Prendre un peu de recul, c'est te donner le temps de la réflexion, c'est entrevoir dans les grandes lignes, jusqu'où peut te mener chacun des chemins. Tu n'auras pas une vision claire et nette de la route, tu ne la verras jamais toute entière sur la carte, mais en avançant, l'une après l'autre se dessinent les directions et à chaque étape, tu devras écouter ce qui te rapproche ou ce qui t'éloigne de toi-même.

Sur le fleuve, au fil de l'eau, on va choisir tantôt de ramer, tantôt de longer la rive, ou parfois de sortir de l'eau. Selon les contextes, les circonstances, tu peux réajuster, mais tout au long du chemin, ce qui est important, c'est de comprendre, d'apprendre et de te rapprocher de ce qui est vivant en toi, ce qui te fait vivre en alignement. Tu n'es peut-être pas responsable de tout ce qui t'arrive, mais tu dois rester attentif et responsable de ce que tu fais de tout ce qui t'arrive.
Il n’y a pas de chemin sans brouillard.
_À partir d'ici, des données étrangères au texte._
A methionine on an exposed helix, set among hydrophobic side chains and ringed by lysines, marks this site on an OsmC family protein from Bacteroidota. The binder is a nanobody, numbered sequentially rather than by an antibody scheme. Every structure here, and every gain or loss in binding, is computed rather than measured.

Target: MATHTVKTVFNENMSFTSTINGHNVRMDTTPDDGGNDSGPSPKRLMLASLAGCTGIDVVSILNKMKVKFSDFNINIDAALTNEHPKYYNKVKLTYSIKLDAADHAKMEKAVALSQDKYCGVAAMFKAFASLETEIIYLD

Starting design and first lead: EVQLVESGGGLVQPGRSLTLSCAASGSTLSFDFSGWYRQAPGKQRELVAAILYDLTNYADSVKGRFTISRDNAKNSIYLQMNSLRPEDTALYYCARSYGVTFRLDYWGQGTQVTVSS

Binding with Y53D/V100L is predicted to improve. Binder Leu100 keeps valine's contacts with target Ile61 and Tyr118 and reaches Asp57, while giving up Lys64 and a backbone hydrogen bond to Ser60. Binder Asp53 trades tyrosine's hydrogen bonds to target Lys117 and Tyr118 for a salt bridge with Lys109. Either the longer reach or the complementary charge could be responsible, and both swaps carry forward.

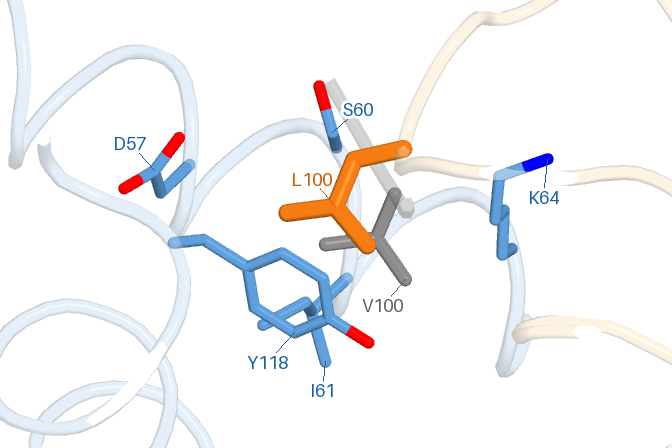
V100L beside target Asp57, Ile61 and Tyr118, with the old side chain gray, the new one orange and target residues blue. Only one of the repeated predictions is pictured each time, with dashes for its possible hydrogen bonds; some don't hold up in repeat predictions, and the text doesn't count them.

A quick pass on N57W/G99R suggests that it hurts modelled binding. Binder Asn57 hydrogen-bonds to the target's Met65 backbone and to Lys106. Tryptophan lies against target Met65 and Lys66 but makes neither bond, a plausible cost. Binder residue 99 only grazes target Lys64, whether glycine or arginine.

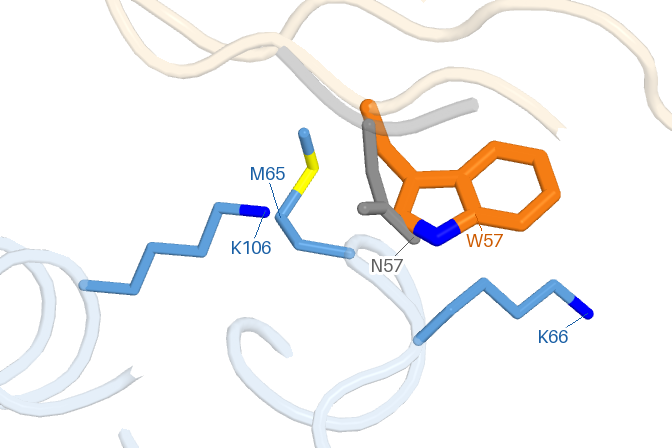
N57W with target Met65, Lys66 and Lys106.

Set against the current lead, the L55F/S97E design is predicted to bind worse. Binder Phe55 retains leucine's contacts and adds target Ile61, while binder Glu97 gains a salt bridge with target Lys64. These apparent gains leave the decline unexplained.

Le brouillard ne signifie pas que tu es perdu·e. Il signifie seulement que tu avances plus lentement, en écoutant davantage... avancer lentement, c'est avancer quand même.
Si un choix peut découler d'un raisonnement approfondi, parfois il est simplement dicté par une intuition. (L'intuition c'est cette petite voix intérieure qui s'invite sans que tu l'appelles, qui ne répond pas à un raisonnement construit).
Le chemin de vie ne se révèle pas en une fois, il se murmure, pas après pas, chaque fois que tu choisis ce qui te rend un peu plus présent·e à toi-même.
Imagine maintenant que tu te tiens à l’entrée d’un chemin.Ce n’est pas un grand chemin visible de loin, plutôt un sentier discret entre les arbres, qui n’apparaît que de près.
Tu n’as pas besoin de savoir où il mène. Tu as juste besoin d’être là. Imagine ce qui t’entoure. Peut-être une forêt…peut-être un paysage. Laisse venir ce qui se présente spontanément, sans forcer.
Il y a peut-être un léger brouillard. Et c’est très bien ainsi. Tu n’es pas perdu·e. Tu avances simplement à la vitesse de l’écoute.
Sens maintenant ton corps. Tes pieds… leur contact avec le sol.
Demande-toi doucement, sans chercher de réponse mentale :
Quel serait le pas possible aujourd’hui ?
Juste un pas. Interroge-toi. Où va-t-il me mener ? Que m'apportera-t-il ? Je fais un pas dans le respect de mes valeurs et dans le respect de la vie des autres.